**What to work on**.
Copy each line of the entries that includes the word "contacts".

**Entries provided**.
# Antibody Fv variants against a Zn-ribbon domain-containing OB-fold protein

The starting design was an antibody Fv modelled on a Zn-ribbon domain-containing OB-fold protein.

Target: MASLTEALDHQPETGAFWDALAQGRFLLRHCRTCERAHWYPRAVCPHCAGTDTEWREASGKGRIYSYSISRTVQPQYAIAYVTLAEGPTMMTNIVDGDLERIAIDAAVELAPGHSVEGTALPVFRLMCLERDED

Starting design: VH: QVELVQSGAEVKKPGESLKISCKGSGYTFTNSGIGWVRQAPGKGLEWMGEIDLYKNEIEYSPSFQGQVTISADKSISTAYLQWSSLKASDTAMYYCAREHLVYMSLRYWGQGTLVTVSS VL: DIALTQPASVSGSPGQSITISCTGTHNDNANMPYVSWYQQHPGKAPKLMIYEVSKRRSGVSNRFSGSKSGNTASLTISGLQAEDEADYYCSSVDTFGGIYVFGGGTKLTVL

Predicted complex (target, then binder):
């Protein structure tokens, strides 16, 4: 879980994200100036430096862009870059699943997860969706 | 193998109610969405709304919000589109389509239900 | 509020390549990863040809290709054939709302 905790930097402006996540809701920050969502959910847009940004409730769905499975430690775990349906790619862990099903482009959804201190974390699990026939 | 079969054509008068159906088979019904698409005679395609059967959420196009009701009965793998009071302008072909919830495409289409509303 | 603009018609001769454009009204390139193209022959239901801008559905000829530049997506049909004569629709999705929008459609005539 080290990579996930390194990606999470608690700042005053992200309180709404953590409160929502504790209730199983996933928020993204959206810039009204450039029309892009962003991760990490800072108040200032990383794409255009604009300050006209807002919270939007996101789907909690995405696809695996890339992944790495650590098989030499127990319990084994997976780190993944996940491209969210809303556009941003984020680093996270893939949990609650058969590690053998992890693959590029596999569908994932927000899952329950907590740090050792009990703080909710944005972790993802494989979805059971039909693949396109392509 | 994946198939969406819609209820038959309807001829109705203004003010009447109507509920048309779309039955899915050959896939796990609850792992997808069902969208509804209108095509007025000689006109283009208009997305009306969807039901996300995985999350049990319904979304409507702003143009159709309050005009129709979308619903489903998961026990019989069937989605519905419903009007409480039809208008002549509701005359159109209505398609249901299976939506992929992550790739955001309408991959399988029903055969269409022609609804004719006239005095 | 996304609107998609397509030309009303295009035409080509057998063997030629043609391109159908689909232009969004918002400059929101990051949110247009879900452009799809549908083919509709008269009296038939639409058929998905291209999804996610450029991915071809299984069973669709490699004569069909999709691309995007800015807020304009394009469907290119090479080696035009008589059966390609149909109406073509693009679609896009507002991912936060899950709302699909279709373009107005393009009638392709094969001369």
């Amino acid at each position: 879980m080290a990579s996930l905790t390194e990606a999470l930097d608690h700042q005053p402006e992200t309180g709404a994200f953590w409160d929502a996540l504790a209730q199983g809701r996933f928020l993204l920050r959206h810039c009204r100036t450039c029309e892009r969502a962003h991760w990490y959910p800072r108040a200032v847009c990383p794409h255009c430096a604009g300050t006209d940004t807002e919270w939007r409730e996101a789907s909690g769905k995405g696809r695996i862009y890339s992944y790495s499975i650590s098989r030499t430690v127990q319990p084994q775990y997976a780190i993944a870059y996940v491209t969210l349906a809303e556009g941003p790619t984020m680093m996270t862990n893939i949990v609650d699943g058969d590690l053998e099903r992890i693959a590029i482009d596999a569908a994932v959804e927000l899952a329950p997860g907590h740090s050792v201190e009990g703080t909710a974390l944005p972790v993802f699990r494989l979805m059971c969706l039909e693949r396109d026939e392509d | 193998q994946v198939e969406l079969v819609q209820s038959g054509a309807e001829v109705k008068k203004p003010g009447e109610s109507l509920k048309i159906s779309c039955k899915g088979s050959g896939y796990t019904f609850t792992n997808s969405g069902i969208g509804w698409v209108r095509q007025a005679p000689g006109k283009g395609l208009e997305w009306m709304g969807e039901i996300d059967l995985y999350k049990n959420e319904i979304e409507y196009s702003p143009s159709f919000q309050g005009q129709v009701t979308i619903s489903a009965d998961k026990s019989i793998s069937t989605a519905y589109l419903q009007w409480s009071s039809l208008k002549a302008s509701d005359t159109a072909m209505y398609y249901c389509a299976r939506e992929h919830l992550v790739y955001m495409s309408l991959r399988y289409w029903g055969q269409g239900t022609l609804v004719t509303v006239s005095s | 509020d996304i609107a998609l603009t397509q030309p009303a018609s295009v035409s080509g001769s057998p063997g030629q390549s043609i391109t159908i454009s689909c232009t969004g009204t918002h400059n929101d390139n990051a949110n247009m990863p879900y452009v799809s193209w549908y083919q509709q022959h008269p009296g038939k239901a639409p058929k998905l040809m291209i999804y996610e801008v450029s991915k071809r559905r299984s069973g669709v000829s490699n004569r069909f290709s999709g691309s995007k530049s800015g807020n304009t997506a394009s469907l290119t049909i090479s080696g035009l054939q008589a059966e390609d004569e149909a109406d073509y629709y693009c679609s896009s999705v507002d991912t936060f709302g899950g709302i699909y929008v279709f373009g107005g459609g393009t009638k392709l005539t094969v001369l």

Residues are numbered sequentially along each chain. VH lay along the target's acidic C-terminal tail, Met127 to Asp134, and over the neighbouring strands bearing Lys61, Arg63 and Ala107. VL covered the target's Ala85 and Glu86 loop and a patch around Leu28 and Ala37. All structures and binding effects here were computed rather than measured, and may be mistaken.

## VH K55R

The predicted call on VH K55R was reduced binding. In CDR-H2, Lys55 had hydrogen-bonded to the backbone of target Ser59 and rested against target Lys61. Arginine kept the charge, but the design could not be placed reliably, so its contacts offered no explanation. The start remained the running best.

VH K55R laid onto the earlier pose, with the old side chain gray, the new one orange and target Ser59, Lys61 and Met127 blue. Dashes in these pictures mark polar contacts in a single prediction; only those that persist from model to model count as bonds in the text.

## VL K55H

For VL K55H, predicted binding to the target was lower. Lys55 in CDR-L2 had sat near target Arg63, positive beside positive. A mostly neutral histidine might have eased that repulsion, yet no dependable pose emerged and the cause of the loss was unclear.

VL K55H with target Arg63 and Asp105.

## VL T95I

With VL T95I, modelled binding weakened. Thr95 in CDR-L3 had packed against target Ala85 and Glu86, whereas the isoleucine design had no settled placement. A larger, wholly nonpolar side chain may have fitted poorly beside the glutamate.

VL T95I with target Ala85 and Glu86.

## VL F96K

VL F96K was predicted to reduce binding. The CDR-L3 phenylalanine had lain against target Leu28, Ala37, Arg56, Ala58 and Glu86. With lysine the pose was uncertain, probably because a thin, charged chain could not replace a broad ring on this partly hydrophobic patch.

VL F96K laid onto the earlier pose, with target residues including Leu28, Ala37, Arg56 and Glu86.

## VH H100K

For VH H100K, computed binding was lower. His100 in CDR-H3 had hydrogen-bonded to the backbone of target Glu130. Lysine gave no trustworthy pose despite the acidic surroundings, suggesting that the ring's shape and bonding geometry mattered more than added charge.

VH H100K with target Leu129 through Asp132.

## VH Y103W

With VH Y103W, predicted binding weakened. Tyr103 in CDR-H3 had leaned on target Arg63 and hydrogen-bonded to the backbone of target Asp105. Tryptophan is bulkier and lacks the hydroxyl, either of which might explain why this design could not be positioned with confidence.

**Problem solution**.
The predicted call on VH K55R was reduced binding. In CDR-H2, Lys55 had hydrogen-bonded to the backbone of target Ser59 and rested against target Lys61. Arginine kept the charge, but the design could not be placed reliably, so its contacts offered no explanation. The start remained the running best.
VH K55R laid onto the earlier pose, with the old side chain gray, the new one orange and target Ser59, Lys61 and Met127 blue. Dashes in these pictures mark polar contacts in a single prediction; only those that persist from model to model count as bonds in the text.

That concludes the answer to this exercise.